───── Record set
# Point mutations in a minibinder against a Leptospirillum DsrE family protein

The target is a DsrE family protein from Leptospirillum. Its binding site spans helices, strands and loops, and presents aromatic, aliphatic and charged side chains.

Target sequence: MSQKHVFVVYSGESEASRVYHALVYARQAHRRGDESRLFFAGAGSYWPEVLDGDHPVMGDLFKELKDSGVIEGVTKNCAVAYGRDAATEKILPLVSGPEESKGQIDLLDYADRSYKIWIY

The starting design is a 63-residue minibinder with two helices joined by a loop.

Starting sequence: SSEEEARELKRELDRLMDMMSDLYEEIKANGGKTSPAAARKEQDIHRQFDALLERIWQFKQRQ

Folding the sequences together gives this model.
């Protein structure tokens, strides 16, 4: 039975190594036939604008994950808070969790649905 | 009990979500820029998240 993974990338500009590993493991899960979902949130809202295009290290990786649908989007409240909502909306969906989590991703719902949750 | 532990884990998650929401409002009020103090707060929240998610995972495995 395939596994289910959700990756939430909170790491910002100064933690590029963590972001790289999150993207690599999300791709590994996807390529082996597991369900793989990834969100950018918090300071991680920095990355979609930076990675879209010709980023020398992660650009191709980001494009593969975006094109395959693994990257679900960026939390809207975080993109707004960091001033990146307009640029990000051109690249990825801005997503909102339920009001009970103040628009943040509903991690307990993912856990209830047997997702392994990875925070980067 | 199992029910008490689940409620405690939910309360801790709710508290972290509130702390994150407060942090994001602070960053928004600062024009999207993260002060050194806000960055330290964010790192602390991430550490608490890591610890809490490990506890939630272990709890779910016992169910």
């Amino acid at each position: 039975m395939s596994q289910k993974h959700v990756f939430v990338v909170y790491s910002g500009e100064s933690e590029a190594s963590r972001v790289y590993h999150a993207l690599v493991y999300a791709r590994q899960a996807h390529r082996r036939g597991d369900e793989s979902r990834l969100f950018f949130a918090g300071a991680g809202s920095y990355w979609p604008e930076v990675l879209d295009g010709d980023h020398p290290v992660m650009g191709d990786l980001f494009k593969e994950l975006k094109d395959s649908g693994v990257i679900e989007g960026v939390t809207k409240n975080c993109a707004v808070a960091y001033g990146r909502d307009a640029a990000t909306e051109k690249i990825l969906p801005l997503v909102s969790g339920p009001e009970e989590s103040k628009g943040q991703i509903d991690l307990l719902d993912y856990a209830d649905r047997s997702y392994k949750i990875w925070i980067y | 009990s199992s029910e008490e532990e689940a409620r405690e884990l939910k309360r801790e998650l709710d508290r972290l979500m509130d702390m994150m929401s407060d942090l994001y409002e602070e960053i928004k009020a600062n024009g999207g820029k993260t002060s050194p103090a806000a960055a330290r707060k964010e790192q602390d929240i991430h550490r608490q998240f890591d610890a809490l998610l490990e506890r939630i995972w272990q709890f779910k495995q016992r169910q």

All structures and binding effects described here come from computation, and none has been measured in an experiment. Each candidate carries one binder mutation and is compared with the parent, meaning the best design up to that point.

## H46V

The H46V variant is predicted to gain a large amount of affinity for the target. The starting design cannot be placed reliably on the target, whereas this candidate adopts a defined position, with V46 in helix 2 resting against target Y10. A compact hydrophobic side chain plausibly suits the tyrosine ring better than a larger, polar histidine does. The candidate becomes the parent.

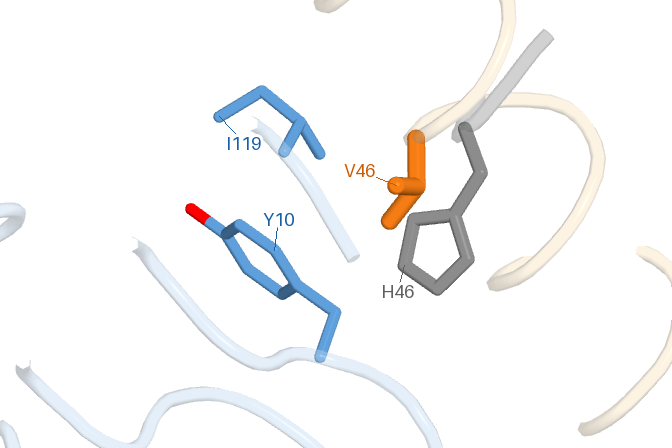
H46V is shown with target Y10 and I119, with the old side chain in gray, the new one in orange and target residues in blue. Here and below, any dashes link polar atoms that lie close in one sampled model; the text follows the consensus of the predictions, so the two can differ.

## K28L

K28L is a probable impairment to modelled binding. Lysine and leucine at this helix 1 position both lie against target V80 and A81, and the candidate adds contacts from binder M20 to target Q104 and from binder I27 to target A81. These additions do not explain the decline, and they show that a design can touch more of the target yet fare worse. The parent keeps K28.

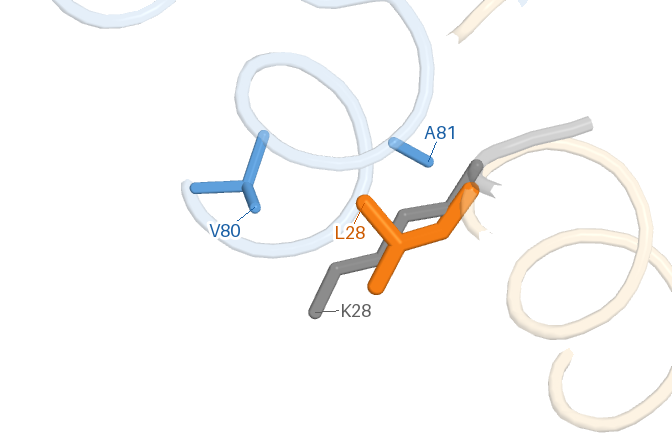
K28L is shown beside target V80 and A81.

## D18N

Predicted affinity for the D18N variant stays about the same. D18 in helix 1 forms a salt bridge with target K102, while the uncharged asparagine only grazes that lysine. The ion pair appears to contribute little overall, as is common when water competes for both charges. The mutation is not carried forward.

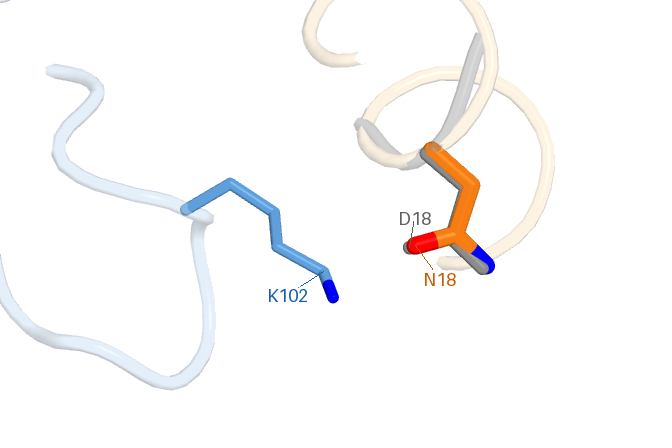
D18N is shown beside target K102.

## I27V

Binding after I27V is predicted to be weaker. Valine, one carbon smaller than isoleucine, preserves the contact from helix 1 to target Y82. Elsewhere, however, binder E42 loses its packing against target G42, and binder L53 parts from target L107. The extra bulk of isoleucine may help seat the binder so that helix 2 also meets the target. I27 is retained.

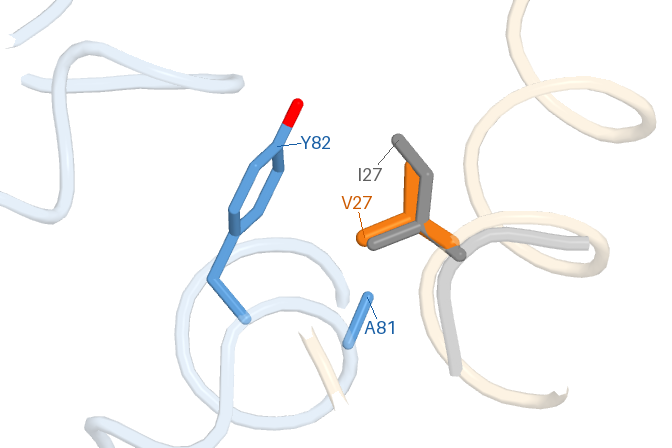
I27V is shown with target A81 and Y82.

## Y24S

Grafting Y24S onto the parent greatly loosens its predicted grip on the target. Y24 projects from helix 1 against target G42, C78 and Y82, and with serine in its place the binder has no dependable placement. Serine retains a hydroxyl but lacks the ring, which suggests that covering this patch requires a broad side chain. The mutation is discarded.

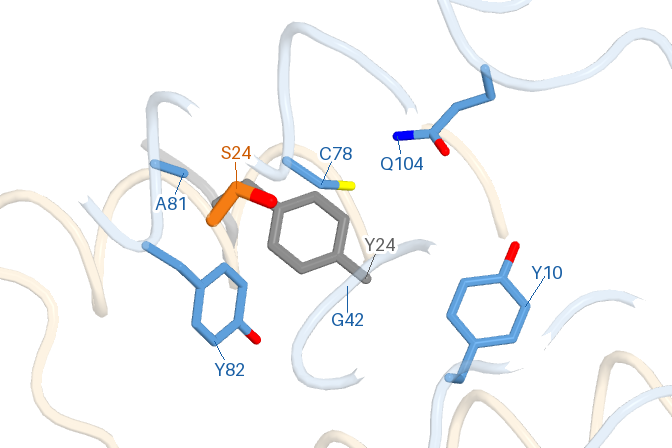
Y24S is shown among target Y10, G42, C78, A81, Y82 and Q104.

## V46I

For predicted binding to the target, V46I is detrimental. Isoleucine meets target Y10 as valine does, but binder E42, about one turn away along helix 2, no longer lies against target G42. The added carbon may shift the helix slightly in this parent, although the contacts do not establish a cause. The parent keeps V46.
──────────
Problem requirements: In your copy, omit the pictures and restate every line of the data word for word.

Result:
# Point mutations in a minibinder against a Leptospirillum DsrE family protein

The target is a DsrE family protein from Leptospirillum. Its binding site spans helices, strands and loops, and presents aromatic, aliphatic and charged side chains.

Target sequence: MSQKHVFVVYSGESEASRVYHALVYARQAHRRGDESRLFFAGAGSYWPEVLDGDHPVMGDLFKELKDSGVIEGVTKNCAVAYGRDAATEKILPLVSGPEESKGQIDLLDYADRSYKIWIY

The starting design is a 63-residue minibinder with two helices joined by a loop.

Starting sequence: SSEEEARELKRELDRLMDMMSDLYEEIKANGGKTSPAAARKEQDIHRQFDALLERIWQFKQRQ

Folding the sequences together gives this model.
């Protein structure tokens, strides 16, 4: 039975190594036939604008994950808070969790649905 | 009990979500820029998240 993974990338500009590993493991899960979902949130809202295009290290990786649908989007409240909502909306969906989590991703719902949750 | 532990884990998650929401409002009020103090707060929240998610995972495995 395939596994289910959700990756939430909170790491910002100064933690590029963590972001790289999150993207690599999300791709590994996807390529082996597991369900793989990834969100950018918090300071991680920095990355979609930076990675879209010709980023020398992660650009191709980001494009593969975006094109395959693994990257679900960026939390809207975080993109707004960091001033990146307009640029990000051109690249990825801005997503909102339920009001009970103040628009943040509903991690307990993912856990209830047997997702392994990875925070980067 | 199992029910008490689940409620405690939910309360801790709710508290972290509130702390994150407060942090994001602070960053928004600062024009999207993260002060050194806000960055330290964010790192602390991430550490608490890591610890809490490990506890939630272990709890779910016992169910």
């Amino acid at each position: 039975m395939s596994q289910k993974h959700v990756f939430v990338v909170y790491s910002g500009e100064s933690e590029a190594s963590r972001v790289y590993h999150a993207l690599v493991y999300a791709r590994q899960a996807h390529r082996r036939g597991d369900e793989s979902r990834l969100f950018f949130a918090g300071a991680g809202s920095y990355w979609p604008e930076v990675l879209d295009g010709d980023h020398p290290v992660m650009g191709d990786l980001f494009k593969e994950l975006k094109d395959s649908g693994v990257i679900e989007g960026v939390t809207k409240n975080c993109a707004v808070a960091y001033g990146r909502d307009a640029a990000t909306e051109k690249i990825l969906p801005l997503v909102s969790g339920p009001e009970e989590s103040k628009g943040q991703i509903d991690l307990l719902d993912y856990a209830d649905r047997s997702y392994k949750i990875w925070i980067y | 009990s199992s029910e008490e532990e689940a409620r405690e884990l939910k309360r801790e998650l709710d508290r972290l979500m509130d702390m994150m929401s407060d942090l994001y409002e602070e960053i928004k009020a600062n024009g999207g820029k993260t002060s050194p103090a806000a960055a330290r707060k964010e790192q602390d929240i991430h550490r608490q998240f890591d610890a809490l998610l490990e506890r939630i995972w272990q709890f779910k495995q016992r169910q």

All structures and binding effects described here come from computation, and none has been measured in an experiment. Each candidate carries one binder mutation and is compared with the parent, meaning the best design up to that point.

## H46V

The H46V variant is predicted to gain a large amount of affinity for the target. The starting design cannot be placed reliably on the target, whereas this candidate adopts a defined position, with V46 in helix 2 resting against target Y10. A compact hydrophobic side chain plausibly suits the tyrosine ring better than a larger, polar histidine does. The candidate becomes the parent.

H46V is shown with target Y10 and I119, with the old side chain in gray, the new one in orange and target residues in blue. Here and below, any dashes link polar atoms that lie close in one sampled model; the text follows the consensus of the predictions, so the two can differ.

## K28L

K28L is a probable impairment to modelled binding. Lysine and leucine at this helix 1 position both lie against target V80 and A81, and the candidate adds contacts from binder M20 to target Q104 and from binder I27 to target A81. These additions do not explain the decline, and they show that a design can touch more of the target yet fare worse. The parent keeps K28.

K28L is shown beside target V80 and A81.

## D18N

Predicted affinity for the D18N variant stays about the same. D18 in helix 1 forms a salt bridge with target K102, while the uncharged asparagine only grazes that lysine. The ion pair appears to contribute little overall, as is common when water competes for both charges. The mutation is not carried forward.

D18N is shown beside target K102.

## I27V

Binding after I27V is predicted to be weaker. Valine, one carbon smaller than isoleucine, preserves the contact from helix 1 to target Y82. Elsewhere, however, binder E42 loses its packing against target G42, and binder L53 parts from target L107. The extra bulk of isoleucine may help seat the binder so that helix 2 also meets the target. I27 is retained.

I27V is shown with target A81 and Y82.

## Y24S

Grafting Y24S onto the parent greatly loosens its predicted grip on the target. Y24 projects from helix 1 against target G42, C78 and Y82, and with serine in its place the binder has no dependable placement. Serine retains a hydroxyl but lacks the ring, which suggests that covering this patch requires a broad side chain. The mutation is discarded.

Y24S is shown among target Y10, G42, C78, A81, Y82 and Q104.

## V46I

For predicted binding to the target, V46I is detrimental. Isoleucine meets target Y10 as valine does, but binder E42, about one turn away along helix 2, no longer lies against target G42. The added carbon may shift the helix slightly in this parent, although the contacts do not establish a cause. The parent keeps V46.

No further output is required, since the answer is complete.